• AIM OF THE TASK
Look below for the line with "For Phe101Leu together" and the line with "## Variant 5: Tyr35Asn". Copy exactly those two lines and every line between, but not the pictures.

+ + + + +

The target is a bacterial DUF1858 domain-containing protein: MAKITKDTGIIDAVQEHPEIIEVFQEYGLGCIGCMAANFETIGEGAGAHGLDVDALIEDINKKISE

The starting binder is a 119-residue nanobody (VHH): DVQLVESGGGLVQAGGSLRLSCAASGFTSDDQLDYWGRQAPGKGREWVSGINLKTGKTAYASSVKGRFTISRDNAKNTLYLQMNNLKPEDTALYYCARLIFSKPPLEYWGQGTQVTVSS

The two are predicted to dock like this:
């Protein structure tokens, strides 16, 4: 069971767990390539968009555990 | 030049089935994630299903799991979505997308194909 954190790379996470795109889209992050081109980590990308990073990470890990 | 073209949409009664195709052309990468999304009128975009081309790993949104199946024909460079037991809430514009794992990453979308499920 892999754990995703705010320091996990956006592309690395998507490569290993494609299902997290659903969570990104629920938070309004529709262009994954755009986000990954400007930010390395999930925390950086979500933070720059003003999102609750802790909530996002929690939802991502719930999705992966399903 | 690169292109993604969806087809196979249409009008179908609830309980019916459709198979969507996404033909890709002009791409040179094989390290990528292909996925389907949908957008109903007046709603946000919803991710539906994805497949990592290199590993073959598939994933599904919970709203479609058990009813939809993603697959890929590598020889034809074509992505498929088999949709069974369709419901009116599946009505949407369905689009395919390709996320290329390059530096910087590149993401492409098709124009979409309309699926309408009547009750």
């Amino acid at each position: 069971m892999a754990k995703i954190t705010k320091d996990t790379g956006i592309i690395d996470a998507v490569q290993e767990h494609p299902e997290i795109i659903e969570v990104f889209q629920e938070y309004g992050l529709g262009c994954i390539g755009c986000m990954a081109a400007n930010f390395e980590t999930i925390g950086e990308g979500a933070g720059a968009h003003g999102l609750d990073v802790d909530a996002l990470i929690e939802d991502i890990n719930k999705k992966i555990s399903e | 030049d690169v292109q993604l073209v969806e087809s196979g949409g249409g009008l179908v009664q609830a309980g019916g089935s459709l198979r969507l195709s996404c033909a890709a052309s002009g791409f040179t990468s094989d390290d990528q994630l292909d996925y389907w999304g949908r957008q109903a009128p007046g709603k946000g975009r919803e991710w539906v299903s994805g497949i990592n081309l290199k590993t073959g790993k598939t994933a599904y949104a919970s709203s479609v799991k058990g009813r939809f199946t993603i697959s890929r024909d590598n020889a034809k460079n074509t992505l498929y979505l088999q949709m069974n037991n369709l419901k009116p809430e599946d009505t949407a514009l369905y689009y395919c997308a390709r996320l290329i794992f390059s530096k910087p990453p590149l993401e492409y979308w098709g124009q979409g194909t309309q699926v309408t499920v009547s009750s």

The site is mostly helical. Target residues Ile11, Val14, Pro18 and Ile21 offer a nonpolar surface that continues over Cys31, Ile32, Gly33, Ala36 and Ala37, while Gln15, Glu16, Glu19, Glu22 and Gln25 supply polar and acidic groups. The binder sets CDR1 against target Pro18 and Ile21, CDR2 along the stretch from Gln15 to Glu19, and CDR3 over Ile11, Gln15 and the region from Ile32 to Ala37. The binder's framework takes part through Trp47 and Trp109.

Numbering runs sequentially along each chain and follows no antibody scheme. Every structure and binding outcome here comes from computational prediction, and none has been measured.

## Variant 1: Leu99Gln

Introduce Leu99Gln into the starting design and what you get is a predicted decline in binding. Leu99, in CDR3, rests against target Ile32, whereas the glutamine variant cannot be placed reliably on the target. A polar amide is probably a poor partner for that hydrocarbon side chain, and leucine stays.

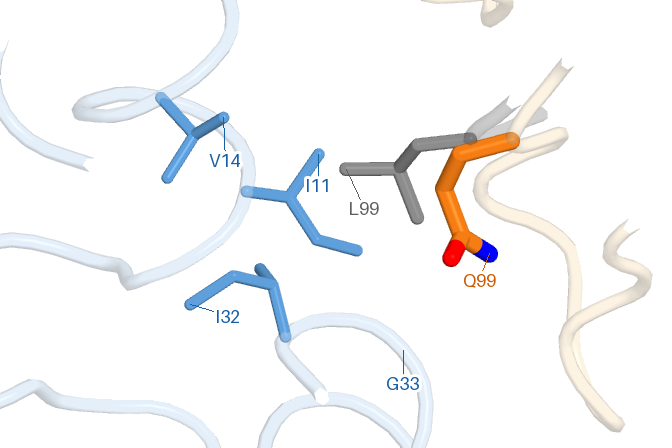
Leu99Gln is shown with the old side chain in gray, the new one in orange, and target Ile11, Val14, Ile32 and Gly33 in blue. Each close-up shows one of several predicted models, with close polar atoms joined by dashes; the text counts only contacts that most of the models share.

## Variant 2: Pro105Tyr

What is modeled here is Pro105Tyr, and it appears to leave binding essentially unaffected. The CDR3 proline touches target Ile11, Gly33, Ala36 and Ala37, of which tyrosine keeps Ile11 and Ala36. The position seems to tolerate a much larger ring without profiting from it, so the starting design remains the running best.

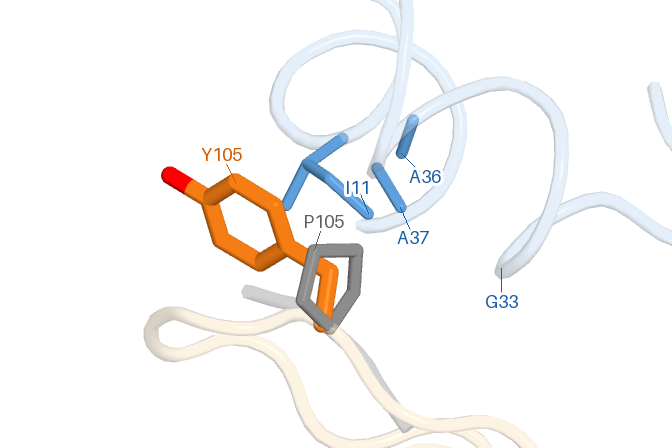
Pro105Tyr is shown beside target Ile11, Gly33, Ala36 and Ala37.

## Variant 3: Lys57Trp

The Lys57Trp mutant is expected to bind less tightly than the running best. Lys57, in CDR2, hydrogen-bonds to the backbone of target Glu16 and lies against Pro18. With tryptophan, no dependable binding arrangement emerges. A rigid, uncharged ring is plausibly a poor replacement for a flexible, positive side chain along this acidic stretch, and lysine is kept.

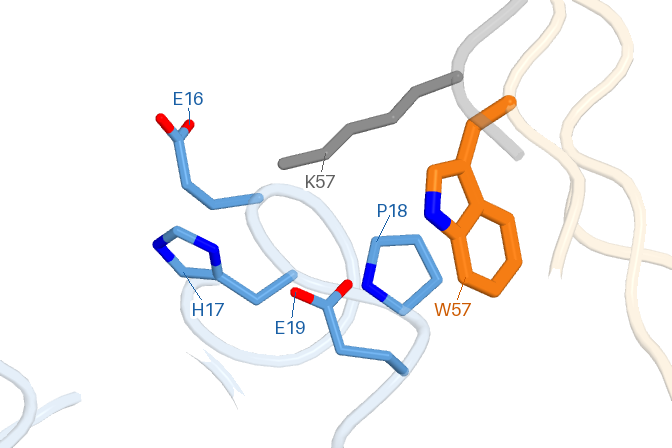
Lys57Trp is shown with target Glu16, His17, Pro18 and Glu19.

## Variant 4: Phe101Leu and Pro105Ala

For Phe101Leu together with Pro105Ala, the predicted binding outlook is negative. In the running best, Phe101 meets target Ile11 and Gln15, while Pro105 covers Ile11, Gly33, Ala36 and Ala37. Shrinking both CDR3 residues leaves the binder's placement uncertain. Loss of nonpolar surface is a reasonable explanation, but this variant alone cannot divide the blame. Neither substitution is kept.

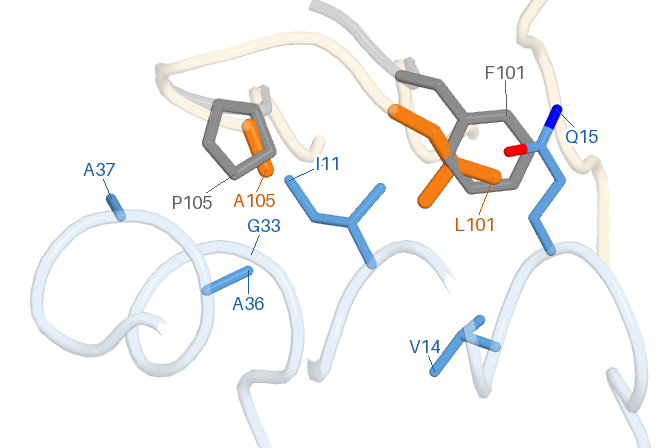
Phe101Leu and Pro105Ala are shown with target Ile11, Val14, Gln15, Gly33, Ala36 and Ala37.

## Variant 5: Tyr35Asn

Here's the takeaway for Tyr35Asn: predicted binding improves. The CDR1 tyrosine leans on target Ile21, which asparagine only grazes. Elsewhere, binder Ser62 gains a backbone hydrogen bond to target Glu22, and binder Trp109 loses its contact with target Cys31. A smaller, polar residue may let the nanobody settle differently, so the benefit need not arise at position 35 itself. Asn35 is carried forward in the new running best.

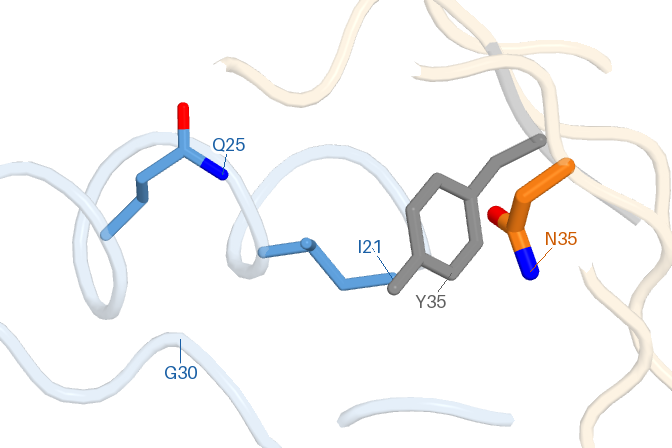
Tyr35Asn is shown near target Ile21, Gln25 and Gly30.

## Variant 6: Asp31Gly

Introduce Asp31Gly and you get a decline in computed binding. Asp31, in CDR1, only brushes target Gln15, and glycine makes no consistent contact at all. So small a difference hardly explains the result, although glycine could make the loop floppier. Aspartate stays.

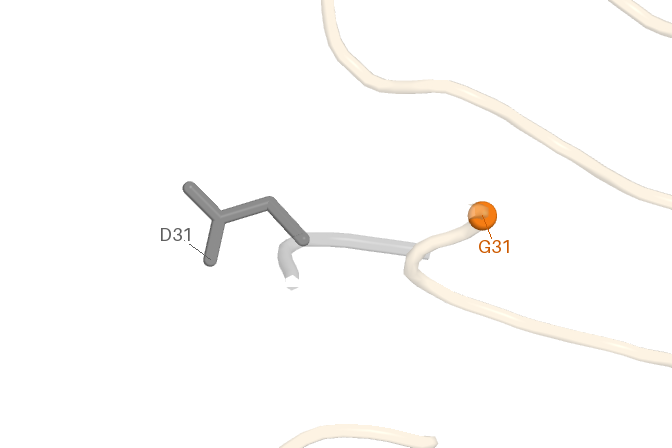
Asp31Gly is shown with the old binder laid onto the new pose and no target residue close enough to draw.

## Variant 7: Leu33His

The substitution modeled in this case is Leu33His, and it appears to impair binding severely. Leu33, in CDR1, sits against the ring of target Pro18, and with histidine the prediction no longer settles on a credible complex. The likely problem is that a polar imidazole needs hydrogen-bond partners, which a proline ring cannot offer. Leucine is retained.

+ + + + +

• OUTPUT OF THE TASK
For Phe101Leu together with Pro105Ala, the predicted binding outlook is negative. In the running best, Phe101 meets target Ile11 and Gln15, while Pro105 covers Ile11, Gly33, Ala36 and Ala37. Shrinking both CDR3 residues leaves the binder's placement uncertain. Loss of nonpolar surface is a reasonable explanation, but this variant alone cannot divide the blame. Neither substitution is kept.

Phe101Leu and Pro105Ala are shown with target Ile11, Val14, Gln15, Gly33, Ala36 and Ala37.

## Variant 5: Tyr35Asn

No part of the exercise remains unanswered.